** Opening ENTRIES SUPPLIED block **

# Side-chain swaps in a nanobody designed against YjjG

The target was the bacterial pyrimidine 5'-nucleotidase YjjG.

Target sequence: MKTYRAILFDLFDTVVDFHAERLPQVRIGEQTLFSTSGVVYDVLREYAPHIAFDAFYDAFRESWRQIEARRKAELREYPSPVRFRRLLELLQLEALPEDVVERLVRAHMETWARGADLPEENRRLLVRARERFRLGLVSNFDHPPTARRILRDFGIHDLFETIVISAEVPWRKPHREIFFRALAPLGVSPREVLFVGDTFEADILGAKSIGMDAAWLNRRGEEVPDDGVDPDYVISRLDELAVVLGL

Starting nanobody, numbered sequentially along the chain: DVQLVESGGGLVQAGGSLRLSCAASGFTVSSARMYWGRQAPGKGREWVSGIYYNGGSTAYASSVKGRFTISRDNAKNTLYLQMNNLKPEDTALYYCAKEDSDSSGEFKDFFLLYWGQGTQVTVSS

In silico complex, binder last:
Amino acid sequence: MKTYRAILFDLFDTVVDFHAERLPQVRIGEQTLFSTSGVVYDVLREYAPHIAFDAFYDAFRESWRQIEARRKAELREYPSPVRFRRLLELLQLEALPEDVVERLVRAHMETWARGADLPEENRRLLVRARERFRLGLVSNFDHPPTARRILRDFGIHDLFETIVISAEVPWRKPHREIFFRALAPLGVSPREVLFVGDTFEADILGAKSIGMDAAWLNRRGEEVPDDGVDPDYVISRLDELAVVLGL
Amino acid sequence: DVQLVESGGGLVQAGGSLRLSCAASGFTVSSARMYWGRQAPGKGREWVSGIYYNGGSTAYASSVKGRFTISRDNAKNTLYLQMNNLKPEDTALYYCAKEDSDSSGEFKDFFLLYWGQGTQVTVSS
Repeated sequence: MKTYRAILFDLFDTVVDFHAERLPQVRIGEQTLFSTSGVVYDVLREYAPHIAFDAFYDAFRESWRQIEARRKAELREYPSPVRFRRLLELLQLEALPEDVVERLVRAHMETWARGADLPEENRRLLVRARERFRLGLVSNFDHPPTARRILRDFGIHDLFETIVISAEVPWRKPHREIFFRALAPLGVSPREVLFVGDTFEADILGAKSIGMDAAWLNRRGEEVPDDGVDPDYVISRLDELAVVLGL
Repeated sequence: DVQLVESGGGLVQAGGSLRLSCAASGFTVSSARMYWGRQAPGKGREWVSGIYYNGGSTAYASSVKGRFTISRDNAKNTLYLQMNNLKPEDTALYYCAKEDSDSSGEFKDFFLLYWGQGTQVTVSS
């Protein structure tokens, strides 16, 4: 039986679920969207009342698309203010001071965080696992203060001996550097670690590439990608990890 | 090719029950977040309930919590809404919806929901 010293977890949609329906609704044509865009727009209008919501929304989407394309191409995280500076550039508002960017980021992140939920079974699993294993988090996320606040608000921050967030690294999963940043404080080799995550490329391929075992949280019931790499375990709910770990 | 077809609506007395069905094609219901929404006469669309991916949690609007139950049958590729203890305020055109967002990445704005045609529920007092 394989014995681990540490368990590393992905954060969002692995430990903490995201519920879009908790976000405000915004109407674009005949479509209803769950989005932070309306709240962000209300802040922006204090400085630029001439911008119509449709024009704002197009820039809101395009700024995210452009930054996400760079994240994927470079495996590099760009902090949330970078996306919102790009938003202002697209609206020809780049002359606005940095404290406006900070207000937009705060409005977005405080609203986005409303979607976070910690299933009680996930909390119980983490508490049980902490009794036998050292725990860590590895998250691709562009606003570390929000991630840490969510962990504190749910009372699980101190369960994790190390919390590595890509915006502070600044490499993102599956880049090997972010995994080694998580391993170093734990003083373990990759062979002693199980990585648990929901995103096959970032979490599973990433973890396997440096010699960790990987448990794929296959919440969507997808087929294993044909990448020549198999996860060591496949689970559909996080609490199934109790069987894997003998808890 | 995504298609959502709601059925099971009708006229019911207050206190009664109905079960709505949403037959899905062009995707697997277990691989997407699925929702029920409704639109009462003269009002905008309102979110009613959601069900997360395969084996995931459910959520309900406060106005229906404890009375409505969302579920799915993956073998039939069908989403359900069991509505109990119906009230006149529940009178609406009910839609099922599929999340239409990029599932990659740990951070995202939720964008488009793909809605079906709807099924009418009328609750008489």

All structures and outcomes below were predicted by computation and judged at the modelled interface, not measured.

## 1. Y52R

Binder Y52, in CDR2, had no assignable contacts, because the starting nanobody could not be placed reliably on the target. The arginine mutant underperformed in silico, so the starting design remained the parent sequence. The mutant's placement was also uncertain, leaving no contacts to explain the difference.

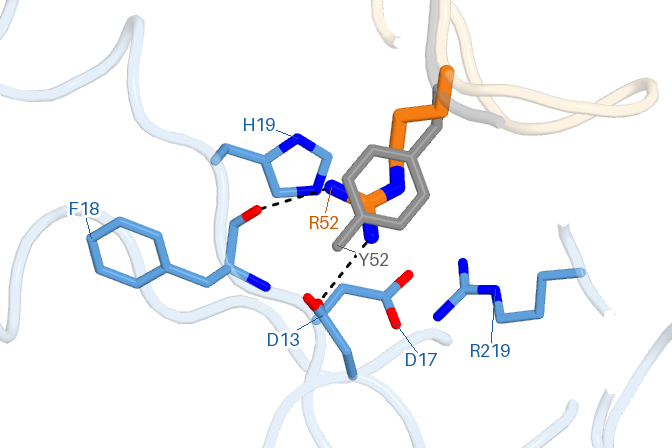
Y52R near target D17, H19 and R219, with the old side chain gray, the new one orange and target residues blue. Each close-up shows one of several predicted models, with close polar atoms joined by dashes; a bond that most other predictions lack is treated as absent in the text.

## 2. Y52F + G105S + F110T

** Closing ENTRIES SUPPLIED block **

TASK STATEMENT: Copy every line in the records above that contains the word "silico".

REPLY:
In silico complex, binder last:
Binder Y52, in CDR2, had no assignable contacts, because the starting nanobody could not be placed reliably on the target. The arginine mutant underperformed in silico, so the starting design remained the parent sequence. The mutant's placement was also uncertain, leaving no contacts to explain the difference.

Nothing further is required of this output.